Only a few days ago, the first government aid packages were approved because of the dramatic rise in electricity and heating costs. All employees will receive 300 euros gross this year as a one-off energy bonus - but the subsidy must be taxed. There is further help for children and low earners, and petrol prices are reduced for a limited period of three months.

Rolf Buch expects that this will not be enough - and that the state will have to support people longer and more, analogously to the Corona aid. With more than 500,000 apartments in Germany alone, Vonovia is the largest landlord in Germany, offering a home to many pensioners and those on lower incomes in the big cities.

In view of the rising prices and the high refurbishment requirements for apartment buildings, Buch called for an open discussion on the development of rents in Germany. According to Buch, Vonovia has increased rents by around one percent per year in recent years, which is below the rate of inflation. "With high inflation rates, at some point we won't be able to hold out any longer.
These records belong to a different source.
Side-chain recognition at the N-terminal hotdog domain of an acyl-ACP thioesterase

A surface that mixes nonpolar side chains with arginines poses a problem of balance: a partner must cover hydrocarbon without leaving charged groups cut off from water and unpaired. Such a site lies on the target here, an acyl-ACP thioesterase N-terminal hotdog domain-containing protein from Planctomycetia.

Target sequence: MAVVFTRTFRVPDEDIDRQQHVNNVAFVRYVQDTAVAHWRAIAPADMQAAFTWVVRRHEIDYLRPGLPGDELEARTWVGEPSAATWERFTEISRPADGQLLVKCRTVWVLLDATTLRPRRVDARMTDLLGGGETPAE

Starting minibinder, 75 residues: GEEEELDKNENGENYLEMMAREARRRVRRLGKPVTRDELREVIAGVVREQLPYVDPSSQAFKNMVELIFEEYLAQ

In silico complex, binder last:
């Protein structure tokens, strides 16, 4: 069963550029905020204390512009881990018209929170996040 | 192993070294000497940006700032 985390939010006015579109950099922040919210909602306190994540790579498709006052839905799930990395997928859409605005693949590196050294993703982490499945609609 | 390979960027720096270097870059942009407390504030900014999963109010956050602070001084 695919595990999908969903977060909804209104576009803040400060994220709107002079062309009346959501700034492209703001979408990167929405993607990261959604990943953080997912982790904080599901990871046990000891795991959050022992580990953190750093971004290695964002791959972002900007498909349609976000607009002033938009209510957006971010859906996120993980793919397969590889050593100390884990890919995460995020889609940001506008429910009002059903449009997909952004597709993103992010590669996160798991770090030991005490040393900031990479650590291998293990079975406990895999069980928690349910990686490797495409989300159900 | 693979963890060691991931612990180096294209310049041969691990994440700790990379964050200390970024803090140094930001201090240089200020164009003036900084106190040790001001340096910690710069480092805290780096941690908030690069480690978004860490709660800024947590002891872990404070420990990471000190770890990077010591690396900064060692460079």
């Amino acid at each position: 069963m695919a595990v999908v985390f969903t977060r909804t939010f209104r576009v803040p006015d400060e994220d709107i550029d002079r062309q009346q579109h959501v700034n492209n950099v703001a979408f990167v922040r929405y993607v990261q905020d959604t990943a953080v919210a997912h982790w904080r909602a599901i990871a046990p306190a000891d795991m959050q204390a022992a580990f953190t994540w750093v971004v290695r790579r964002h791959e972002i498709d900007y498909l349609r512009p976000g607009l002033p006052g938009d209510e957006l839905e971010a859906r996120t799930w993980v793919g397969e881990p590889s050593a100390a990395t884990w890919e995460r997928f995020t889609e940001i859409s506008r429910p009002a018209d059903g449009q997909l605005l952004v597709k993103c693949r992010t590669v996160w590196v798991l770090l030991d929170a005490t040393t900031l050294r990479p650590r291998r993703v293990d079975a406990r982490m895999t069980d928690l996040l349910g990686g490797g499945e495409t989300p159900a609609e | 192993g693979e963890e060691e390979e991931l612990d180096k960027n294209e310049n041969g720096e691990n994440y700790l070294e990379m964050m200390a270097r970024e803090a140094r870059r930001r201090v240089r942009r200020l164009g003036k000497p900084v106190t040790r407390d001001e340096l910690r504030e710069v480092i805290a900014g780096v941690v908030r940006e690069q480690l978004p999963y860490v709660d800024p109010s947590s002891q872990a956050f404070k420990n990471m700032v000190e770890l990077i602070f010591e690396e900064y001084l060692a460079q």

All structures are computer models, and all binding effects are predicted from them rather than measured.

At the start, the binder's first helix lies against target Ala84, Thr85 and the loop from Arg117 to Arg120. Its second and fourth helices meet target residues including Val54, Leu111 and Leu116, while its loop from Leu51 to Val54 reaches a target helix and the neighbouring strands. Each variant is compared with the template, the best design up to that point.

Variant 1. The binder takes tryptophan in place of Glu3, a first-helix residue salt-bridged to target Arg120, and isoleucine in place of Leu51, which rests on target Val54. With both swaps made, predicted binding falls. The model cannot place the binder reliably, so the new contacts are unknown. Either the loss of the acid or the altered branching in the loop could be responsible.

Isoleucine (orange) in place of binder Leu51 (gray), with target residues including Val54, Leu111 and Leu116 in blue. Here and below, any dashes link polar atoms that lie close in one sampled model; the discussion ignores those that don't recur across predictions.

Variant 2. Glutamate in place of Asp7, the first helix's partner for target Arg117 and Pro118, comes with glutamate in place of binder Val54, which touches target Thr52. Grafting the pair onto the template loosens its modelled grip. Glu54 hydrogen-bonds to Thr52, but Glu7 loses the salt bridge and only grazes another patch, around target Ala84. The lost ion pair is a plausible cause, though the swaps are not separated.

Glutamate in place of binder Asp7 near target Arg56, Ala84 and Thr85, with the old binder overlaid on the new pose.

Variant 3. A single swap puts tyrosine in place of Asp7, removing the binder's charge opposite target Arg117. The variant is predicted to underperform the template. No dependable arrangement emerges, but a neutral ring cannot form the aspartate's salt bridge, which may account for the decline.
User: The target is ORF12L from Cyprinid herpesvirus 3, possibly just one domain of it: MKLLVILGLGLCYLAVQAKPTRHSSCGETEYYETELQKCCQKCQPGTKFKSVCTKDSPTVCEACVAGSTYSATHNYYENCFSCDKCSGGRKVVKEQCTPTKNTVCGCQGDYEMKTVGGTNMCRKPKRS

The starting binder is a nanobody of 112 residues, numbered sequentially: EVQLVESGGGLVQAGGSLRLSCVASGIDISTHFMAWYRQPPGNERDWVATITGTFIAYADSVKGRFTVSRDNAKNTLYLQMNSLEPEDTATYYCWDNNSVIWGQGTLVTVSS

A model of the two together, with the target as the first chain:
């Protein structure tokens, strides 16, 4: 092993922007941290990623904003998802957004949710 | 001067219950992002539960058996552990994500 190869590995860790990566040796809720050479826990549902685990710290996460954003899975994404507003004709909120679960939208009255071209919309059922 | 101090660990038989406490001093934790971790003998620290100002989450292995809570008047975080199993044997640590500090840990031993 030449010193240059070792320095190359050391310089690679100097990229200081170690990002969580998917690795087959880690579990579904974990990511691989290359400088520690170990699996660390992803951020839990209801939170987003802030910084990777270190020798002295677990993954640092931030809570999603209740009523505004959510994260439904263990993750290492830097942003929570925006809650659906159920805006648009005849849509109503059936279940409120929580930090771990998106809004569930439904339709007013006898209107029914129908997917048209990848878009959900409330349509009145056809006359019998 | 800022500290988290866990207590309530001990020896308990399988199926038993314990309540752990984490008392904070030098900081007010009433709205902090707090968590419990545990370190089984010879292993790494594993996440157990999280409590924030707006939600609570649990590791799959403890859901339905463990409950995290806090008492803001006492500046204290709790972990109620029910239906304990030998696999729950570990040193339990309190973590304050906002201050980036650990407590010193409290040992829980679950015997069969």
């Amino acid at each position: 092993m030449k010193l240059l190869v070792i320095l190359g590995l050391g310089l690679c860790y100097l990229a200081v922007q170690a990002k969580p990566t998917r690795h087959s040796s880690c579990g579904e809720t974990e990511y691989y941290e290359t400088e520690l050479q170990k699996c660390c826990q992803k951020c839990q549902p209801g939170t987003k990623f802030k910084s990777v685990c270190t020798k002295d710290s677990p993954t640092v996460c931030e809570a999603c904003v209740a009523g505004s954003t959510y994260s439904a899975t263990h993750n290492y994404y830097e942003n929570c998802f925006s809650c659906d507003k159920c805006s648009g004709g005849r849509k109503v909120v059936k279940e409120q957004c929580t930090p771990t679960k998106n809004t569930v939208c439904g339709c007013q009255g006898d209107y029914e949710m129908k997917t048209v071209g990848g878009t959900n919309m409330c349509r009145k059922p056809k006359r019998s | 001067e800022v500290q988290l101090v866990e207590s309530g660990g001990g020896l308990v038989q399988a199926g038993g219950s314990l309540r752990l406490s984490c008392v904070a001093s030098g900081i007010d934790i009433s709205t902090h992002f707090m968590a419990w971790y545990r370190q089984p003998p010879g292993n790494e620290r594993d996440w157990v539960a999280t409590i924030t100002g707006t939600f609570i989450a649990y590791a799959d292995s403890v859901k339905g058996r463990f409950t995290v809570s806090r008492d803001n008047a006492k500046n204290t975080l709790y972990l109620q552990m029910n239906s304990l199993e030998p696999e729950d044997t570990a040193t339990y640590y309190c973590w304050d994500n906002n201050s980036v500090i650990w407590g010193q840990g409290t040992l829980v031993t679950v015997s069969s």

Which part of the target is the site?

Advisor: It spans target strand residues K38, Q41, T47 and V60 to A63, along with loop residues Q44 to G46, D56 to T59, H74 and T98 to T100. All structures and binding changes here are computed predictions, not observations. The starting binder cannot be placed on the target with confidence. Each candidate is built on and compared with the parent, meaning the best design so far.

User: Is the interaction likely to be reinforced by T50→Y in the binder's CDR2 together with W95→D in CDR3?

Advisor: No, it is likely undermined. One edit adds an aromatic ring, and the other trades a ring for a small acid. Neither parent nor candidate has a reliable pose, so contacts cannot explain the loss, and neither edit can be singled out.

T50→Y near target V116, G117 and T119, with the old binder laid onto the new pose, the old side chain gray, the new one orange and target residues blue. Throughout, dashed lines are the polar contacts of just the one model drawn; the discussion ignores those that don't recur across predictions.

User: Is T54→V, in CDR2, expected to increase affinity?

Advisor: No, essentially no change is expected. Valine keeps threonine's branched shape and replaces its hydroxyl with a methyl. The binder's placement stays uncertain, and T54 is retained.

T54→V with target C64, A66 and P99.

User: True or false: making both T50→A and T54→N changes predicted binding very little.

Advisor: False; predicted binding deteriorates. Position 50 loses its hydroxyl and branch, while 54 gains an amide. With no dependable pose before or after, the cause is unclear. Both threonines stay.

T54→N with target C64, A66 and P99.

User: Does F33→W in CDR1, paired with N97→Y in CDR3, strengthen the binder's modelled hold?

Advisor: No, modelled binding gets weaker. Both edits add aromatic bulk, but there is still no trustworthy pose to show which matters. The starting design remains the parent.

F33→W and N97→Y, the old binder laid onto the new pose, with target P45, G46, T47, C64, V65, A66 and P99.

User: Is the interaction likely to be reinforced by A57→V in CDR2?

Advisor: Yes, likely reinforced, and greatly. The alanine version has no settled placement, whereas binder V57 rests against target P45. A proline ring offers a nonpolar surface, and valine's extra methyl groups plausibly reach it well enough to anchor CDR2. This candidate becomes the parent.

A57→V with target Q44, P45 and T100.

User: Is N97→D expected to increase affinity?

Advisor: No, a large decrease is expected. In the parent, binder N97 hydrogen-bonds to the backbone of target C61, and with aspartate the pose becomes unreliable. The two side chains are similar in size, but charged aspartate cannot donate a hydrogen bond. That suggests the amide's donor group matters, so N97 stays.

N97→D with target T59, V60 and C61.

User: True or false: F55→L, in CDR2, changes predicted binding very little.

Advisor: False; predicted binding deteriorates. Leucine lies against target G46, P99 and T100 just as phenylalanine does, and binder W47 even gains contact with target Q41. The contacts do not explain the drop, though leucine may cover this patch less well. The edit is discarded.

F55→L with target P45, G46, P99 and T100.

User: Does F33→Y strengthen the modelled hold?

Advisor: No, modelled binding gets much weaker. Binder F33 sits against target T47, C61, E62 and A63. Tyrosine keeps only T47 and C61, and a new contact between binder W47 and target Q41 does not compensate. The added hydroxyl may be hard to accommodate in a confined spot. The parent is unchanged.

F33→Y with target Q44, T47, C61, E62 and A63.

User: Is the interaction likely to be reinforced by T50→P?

You have to say that quite frankly." However, it is justifiable to raise rents more if wages and salaries rise with inflation, Buch continued. "Then rents can certainly rise moderately."

Buch predicted that the high refurbishment requirements would change the rental and housing market in Germany in the long term. Large corporations like Vonovia can calculate the effort and the conditions for modernization measures such as new roofs, windows, heating systems and insulation well, but for private landlords with only one or a few apartments it is much more difficult - every landlord urgently needs to make their own timetable. "We have a climate path up to 2045 - if you don't have that as a landlord, you should start calculating."

With the current pace of renovation, it is not possible to modernize the 15 percent of the buildings most in need of renovation by 2030, as required by the EU. In this context, Buch spoke of "stranded assets" - i.e. properties that have little or no value to have. "That's dramatic. We really have a challenge here and we should take it slow."